Fixed a bug involving changing device after fitting from gpu to cpu.
Fixed a bug involving variable-length sequence inputs to FHT-conv1d kernels. Sped up the nan checking for dataset building.
Added sequence / graph averaging to all convolution kernels as an option. Added kernel PCA and clustering tools that do not require a fitted model as input.
Version for internal use; contains exact polynomial regression for low-degree polynomials (a quadratic). Also experimenting with alternative implementions of the polynomial kernel.
Greatly simplified the API and the hyperparameter tuning process. Added automated preconditioner construction / rank selection. Added classification using kernel discriminants. Improved polynomial kernel. Updated graph averaging prefactor calculation. Converted all kernels with two hyperparameters to one hyperparameter and all kernels with three hyperparameters to two, by using the automated beta selection routine. Removed kernelxPCA, which is only intermittently useful.
Fixed a bug in automatic preconditioner rank selection for classification.
Altered the definition of averaging for conv kernels.
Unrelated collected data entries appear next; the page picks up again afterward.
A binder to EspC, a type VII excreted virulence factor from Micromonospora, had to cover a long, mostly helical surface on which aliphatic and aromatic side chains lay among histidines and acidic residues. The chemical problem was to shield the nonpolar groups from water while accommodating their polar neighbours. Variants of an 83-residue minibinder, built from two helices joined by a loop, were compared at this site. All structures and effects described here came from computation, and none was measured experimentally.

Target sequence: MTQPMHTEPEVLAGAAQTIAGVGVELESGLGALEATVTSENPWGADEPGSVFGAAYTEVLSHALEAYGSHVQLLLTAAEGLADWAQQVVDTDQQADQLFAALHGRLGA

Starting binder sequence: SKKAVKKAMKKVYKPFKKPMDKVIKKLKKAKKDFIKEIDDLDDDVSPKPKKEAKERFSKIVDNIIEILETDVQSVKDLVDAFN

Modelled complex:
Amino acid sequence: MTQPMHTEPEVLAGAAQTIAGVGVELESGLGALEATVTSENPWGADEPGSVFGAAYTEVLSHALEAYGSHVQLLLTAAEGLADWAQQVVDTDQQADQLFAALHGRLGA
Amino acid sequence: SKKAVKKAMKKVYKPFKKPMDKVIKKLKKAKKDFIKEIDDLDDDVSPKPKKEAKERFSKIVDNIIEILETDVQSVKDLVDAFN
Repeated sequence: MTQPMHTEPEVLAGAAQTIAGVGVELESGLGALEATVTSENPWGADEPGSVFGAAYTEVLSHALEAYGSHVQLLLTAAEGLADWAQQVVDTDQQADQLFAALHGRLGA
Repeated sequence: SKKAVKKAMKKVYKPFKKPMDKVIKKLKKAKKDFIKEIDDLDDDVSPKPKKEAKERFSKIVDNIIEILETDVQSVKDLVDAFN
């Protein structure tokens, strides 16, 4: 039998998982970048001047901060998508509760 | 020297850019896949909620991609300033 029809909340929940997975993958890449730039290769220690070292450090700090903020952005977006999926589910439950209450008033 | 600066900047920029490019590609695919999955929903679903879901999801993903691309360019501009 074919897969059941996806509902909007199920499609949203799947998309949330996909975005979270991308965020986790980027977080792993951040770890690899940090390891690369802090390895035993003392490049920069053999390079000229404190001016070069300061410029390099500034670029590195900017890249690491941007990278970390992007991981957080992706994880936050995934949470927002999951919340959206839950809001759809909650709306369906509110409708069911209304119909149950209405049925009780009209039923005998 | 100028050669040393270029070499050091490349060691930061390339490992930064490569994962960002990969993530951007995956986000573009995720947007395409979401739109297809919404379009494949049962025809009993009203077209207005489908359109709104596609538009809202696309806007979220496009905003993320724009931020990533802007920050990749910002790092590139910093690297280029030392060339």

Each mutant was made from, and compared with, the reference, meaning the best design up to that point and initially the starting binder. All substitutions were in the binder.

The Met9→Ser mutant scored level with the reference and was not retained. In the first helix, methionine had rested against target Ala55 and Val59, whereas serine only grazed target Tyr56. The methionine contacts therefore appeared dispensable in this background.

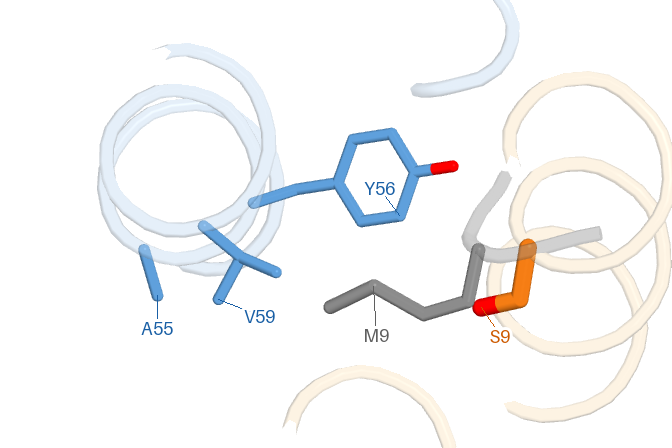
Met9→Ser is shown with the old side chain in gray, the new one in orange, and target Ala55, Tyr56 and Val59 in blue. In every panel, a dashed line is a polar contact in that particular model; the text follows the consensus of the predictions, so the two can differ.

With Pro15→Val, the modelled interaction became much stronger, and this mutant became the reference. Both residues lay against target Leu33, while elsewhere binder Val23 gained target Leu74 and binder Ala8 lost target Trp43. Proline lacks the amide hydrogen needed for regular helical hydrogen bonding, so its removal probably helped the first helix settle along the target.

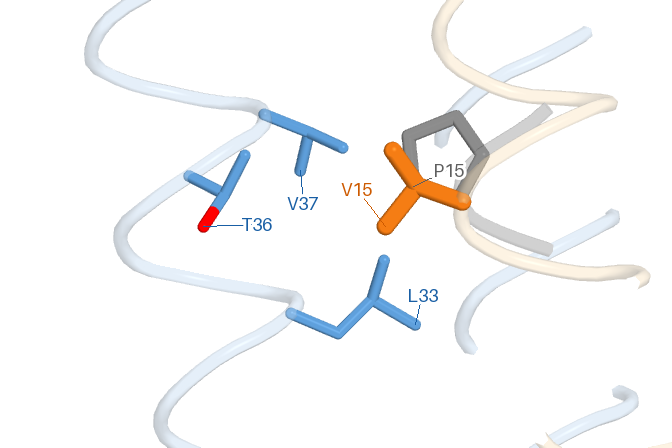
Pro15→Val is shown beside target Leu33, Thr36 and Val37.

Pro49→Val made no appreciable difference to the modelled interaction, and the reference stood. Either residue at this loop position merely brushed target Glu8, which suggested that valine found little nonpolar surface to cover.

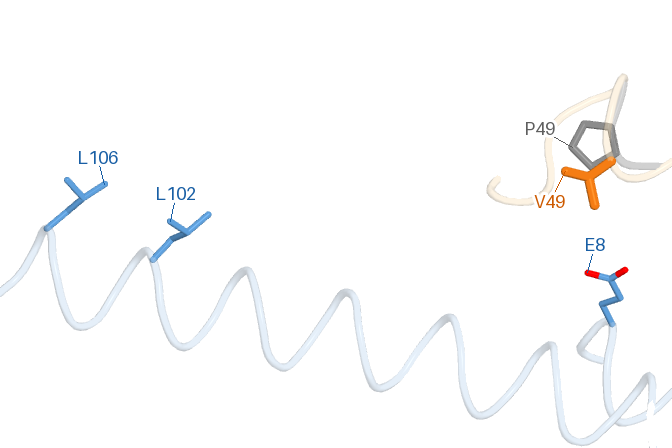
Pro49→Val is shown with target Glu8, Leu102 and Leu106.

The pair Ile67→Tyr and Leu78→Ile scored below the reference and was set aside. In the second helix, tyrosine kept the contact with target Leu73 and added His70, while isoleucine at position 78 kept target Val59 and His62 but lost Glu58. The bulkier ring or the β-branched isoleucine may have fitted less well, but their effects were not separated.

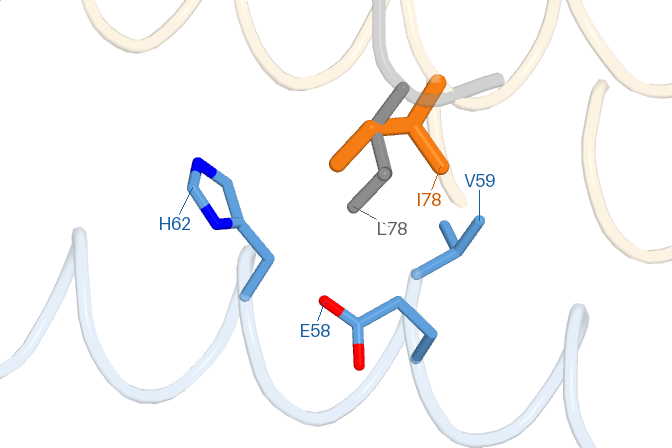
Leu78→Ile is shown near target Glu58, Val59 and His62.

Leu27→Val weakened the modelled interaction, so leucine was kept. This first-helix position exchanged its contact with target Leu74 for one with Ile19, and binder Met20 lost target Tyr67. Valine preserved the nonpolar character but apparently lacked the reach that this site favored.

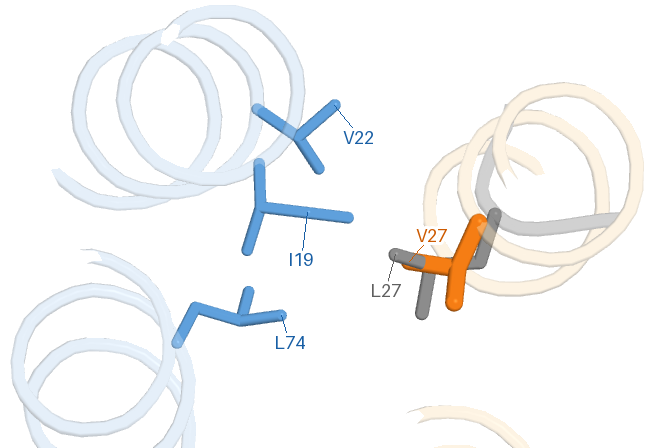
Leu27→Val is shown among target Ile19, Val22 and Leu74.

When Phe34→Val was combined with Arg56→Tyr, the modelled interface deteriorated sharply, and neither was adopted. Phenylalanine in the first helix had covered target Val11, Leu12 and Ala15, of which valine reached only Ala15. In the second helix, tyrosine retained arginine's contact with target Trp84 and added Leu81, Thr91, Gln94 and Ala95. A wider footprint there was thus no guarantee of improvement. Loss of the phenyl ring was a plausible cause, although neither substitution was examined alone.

Fixed a bug in rf feature generation for RBF-based kernels for situations where the number of input features is very large.
Extensive reworking of wrapped C++ / Cuda code for large improvements in either memory usage or speed for both fixed vector and convolution operations. Retired the poly and graph poly kernels, which are inefficient and rarely useful. Introduced sequence length masking, so that any zero padding we use is automatically masked if user so desires.
Fixed bug in static layers module.
Extensive modifications to wrapped C++ code for CPU convolution kernels specifically, achieving a 25% speedup and a large reduction in memory usage, which is now constant irrespective of sequence length. Fixed bug in sequence length normalization.
Achieved a close to 3x speedup for GPU random feature generation for convolution kernels and significant further speedup for CPU convolution kernels. Memory consumption now scales as O(1) with sequence length for both CPU / GPU. Added the simplex random features (Reid et al. 2023) modification as an option for most kernels, with the exception of MiniARD and (of course) Linear.
Simplified the FastConv1d API and updated the docs. FastConv1d now double checks that the sequence lengths are int32. pre_prediction_checks now also ensures sequence lengths are int32.
Removed classification as an option (since the kernel discriminant is not an optimal choice for this problem). Add classification back when / if a better classification model can be found.
Fixed bug in Cuda generation of RFFs for > 1024 input features which caused fewer RFFs than expected to be generated. Expanded unit tests to ensure > 1024 input features is now tested.
Updated all C++ code wrapping to nanobind; removed Cython routines; switched to a CMake-based build workflow.